I rolled my eyes the first time I saw one of these. Then I found one cheap and used it...WOW! This digital readout angle gauge is a great addition to my hobby shop!
anglegauge.jpg
Does it say how accurate it might be? I have one but I am always a bit suspect on the performance.
It would be interesting to see a test comparison between the digital gauge and a precision Sine Bar just to see how it compares.
I thought the same thing the first time I saw one, but then I bought one, and yes, it is very handy to have!
Just for grins and giggles I tested mine against a digital protractor and it matched to a tee. I have not yet taken the time to do a more accurate test against a sine bar or anything like that. But, I did check the angles measured by rotating the tool 90° and checking to see if the display changed by exactly 90° and it did. I also checked it by spinning it horizontally 180° to see if I got the inverse angle reading, and I did. I also took a known good draftsman's triangle and placed it on a known level surface, then checked the 45° side both ways with the digital angle gauge. Once again, everything checked out perfectly. I could not find one measurement that was off.
I use mine on a pretty regular basis, nice to have.

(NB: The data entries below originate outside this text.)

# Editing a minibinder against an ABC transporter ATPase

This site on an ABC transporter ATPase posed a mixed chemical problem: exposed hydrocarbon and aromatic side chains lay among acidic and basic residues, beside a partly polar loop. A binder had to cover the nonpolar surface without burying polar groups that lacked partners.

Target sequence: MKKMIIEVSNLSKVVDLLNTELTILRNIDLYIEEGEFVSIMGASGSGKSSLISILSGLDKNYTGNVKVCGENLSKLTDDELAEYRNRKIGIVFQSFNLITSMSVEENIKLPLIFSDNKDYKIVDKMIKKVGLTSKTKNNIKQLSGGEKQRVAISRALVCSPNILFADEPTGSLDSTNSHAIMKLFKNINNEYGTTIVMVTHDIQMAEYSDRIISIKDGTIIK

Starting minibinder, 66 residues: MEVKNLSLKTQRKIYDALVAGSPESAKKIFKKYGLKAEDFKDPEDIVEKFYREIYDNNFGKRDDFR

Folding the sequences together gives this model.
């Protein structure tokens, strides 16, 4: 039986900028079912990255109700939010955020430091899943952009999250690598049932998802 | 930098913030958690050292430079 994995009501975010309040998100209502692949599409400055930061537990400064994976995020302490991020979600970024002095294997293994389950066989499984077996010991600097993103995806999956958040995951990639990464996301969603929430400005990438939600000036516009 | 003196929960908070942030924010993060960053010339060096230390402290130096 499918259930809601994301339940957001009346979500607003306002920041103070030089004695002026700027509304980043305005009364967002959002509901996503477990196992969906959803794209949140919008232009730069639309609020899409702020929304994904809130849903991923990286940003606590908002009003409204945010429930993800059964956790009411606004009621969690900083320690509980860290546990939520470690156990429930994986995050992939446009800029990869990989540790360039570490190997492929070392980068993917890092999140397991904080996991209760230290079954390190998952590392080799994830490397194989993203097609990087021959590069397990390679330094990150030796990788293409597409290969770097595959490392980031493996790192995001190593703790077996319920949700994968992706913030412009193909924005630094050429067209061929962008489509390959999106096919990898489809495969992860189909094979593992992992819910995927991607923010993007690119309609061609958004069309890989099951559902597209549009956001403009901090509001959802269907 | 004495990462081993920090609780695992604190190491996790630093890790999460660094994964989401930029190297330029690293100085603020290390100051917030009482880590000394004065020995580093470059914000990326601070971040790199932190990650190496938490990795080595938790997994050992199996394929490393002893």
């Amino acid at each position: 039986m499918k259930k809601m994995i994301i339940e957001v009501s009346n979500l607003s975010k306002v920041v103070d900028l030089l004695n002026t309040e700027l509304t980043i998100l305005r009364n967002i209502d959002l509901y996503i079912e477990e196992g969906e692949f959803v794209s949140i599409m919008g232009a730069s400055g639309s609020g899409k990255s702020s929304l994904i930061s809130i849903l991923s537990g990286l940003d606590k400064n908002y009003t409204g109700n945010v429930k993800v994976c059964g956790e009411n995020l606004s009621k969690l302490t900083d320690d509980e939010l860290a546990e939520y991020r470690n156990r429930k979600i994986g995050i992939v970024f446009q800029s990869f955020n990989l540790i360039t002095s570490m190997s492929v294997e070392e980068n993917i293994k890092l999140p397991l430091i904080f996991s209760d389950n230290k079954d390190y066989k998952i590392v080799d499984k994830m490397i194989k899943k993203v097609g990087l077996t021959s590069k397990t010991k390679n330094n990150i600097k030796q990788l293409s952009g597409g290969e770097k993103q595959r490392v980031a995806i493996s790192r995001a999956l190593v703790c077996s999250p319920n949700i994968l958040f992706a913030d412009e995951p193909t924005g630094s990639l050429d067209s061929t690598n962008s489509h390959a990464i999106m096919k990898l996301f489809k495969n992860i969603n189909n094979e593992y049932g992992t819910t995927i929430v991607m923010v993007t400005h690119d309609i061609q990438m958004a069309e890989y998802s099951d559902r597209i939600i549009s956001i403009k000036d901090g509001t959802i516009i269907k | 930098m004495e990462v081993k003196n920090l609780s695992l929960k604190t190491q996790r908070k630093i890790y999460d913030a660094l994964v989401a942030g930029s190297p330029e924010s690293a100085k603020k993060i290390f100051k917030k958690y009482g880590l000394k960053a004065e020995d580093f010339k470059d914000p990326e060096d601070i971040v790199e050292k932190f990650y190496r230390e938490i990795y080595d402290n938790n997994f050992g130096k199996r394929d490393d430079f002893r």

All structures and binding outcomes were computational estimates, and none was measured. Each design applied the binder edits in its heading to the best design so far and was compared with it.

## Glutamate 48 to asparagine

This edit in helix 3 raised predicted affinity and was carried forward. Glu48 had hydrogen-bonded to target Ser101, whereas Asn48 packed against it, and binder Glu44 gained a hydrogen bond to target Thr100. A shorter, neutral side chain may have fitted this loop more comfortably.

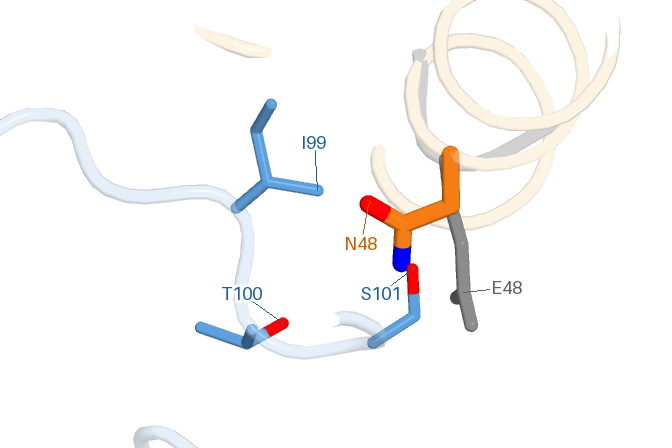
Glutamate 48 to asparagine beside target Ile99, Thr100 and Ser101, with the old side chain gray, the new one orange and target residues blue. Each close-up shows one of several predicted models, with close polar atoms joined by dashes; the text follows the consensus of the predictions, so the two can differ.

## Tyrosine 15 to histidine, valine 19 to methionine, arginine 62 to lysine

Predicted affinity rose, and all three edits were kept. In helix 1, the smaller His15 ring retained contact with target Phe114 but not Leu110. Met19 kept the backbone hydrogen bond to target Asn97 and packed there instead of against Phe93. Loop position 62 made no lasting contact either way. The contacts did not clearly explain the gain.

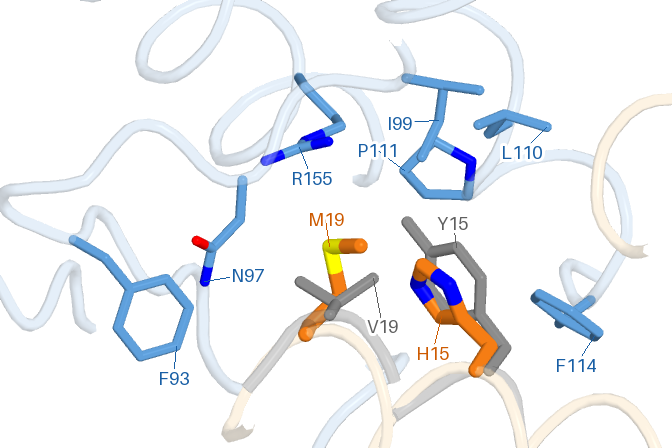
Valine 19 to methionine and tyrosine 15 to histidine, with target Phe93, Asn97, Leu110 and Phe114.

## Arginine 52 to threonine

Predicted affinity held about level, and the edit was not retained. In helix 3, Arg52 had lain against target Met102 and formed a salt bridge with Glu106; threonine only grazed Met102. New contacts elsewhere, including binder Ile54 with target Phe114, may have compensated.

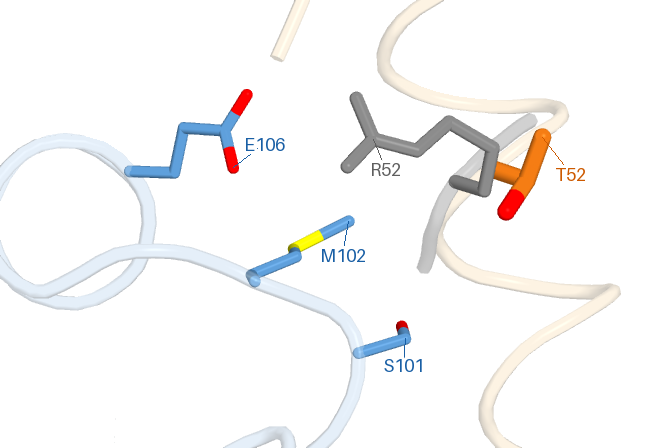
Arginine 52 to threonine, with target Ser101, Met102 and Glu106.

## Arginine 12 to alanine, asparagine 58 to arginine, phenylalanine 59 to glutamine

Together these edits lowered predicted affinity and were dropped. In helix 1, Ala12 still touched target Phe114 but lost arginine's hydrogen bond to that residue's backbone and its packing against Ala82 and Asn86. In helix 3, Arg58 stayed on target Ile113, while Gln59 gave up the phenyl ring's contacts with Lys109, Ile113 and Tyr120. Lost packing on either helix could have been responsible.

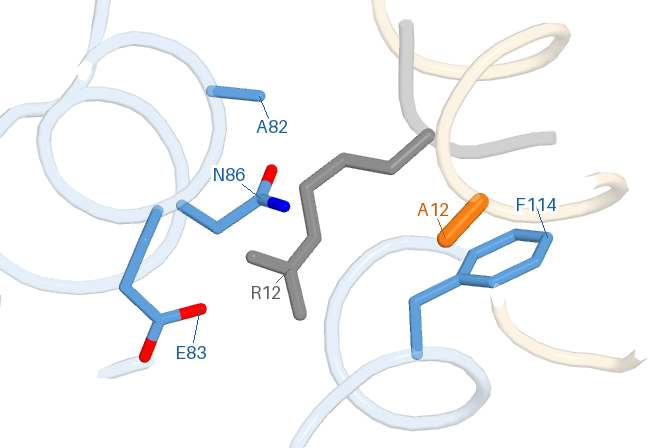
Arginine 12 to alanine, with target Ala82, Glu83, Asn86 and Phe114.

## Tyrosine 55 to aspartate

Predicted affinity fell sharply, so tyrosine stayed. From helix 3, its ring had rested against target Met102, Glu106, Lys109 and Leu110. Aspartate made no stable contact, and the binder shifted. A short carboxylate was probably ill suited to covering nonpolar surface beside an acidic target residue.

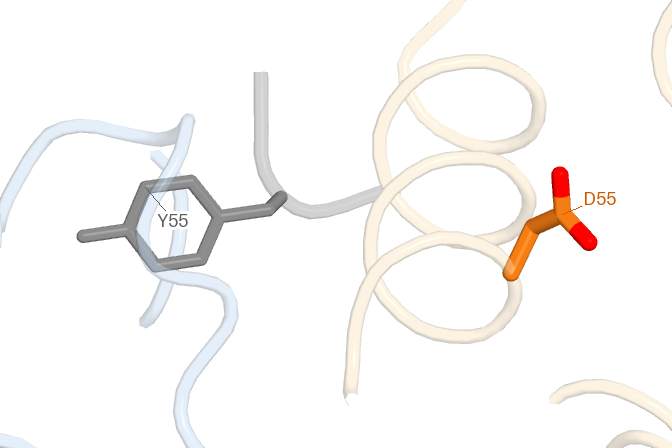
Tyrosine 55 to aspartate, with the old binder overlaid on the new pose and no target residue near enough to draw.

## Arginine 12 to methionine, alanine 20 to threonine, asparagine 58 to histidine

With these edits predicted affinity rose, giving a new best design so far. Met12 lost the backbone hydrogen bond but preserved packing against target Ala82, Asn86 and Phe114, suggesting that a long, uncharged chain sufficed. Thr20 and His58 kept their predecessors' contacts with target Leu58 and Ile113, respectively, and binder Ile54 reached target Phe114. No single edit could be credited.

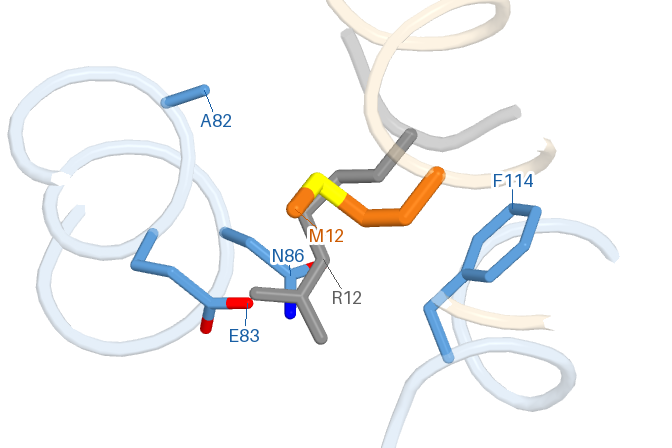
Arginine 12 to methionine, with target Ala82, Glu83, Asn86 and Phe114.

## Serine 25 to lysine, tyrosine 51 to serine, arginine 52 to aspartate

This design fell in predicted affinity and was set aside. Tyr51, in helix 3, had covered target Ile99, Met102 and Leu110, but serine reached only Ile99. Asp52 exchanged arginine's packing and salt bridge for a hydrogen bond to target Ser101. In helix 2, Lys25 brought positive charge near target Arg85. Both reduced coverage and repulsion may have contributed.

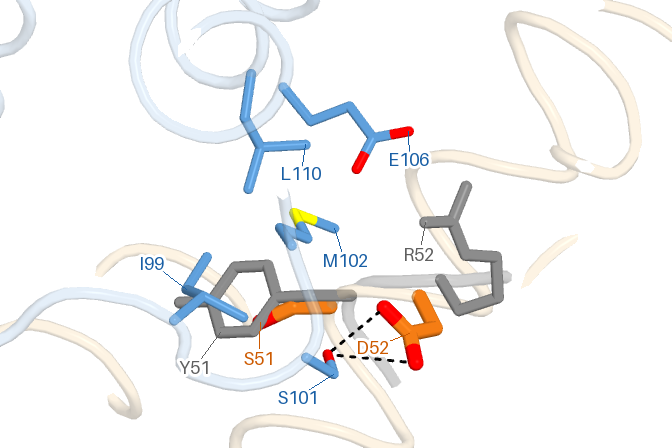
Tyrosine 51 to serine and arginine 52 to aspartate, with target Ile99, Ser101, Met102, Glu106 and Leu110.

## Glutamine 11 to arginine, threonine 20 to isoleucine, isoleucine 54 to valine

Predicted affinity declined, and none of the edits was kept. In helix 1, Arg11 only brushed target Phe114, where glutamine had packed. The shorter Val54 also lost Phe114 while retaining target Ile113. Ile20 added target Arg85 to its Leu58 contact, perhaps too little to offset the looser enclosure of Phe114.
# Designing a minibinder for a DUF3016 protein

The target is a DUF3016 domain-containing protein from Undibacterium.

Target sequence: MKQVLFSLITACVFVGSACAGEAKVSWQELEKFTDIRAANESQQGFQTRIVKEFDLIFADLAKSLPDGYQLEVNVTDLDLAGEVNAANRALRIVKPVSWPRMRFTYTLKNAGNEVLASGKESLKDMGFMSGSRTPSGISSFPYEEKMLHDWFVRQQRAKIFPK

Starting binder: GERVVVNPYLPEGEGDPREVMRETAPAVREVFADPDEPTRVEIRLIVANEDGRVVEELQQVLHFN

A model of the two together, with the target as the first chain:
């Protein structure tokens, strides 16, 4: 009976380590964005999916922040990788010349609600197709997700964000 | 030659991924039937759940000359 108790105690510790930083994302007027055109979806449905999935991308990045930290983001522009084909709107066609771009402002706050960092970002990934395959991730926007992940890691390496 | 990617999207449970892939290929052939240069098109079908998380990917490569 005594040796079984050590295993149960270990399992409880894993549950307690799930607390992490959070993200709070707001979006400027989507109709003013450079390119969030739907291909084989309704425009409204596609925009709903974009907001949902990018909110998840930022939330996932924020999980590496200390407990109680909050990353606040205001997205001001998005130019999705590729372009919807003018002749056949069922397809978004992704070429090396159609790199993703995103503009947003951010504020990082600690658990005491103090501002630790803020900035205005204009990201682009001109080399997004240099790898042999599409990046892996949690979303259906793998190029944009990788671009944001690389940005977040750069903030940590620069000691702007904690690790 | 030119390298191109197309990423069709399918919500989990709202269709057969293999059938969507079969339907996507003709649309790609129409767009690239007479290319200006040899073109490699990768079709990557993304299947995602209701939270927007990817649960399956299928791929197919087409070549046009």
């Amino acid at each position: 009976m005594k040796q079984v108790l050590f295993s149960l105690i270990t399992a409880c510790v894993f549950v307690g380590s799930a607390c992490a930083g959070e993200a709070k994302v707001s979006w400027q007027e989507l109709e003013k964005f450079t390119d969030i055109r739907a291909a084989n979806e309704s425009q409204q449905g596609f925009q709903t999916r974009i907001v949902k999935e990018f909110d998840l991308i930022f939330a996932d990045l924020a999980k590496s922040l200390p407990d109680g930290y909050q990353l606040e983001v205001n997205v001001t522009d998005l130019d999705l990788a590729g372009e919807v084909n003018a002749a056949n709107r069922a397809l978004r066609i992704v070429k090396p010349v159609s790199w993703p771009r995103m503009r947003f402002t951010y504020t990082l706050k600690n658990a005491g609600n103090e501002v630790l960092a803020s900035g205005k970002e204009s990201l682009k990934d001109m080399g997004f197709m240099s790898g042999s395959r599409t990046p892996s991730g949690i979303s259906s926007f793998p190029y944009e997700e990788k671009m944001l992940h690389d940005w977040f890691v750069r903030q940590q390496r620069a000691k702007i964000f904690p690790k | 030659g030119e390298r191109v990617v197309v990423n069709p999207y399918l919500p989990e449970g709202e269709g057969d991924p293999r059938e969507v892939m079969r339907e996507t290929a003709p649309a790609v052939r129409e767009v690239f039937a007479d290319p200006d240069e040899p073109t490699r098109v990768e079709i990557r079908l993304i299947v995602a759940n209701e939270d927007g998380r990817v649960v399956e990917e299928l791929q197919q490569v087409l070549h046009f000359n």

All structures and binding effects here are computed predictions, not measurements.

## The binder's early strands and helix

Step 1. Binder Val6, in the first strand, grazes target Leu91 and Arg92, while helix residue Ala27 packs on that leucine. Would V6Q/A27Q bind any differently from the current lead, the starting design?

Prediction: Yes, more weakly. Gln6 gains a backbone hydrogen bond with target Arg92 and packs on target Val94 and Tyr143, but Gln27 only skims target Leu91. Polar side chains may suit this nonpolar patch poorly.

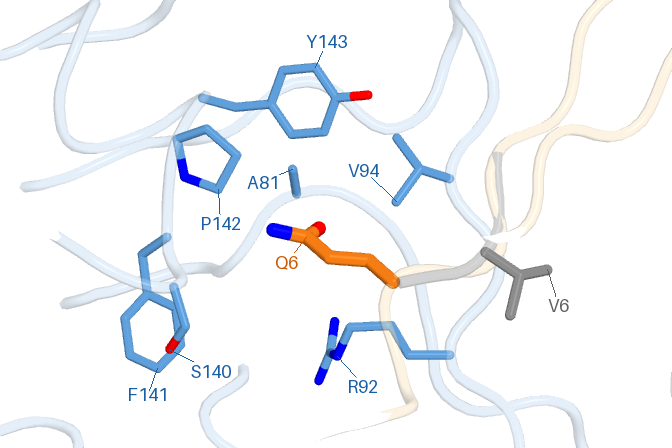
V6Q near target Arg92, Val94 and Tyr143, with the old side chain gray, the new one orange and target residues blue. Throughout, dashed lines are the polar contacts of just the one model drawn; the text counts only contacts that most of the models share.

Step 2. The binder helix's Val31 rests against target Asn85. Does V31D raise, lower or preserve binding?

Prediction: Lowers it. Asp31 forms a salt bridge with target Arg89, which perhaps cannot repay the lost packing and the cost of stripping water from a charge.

Ive always wondered do these measure "level to the earth" if thats the right term? In other words do you zero it out at whatever inclination its at initially and then get a relative angle from that point as its moved.
Not sure if im making sense or not LOL
You would want to say, "perpendicular to gravity". When you push the zero button, it zeros itself to that position. It's not like a spirit level, it cannot seek level or perpendicular to gravity directly.
I believe the accuracy is specified as +/-0.2 of an degree.
I have one and have done some very accurate angle cuts using it that checked to be nuts on. So that tells me they can be much more accurate than they claim to be.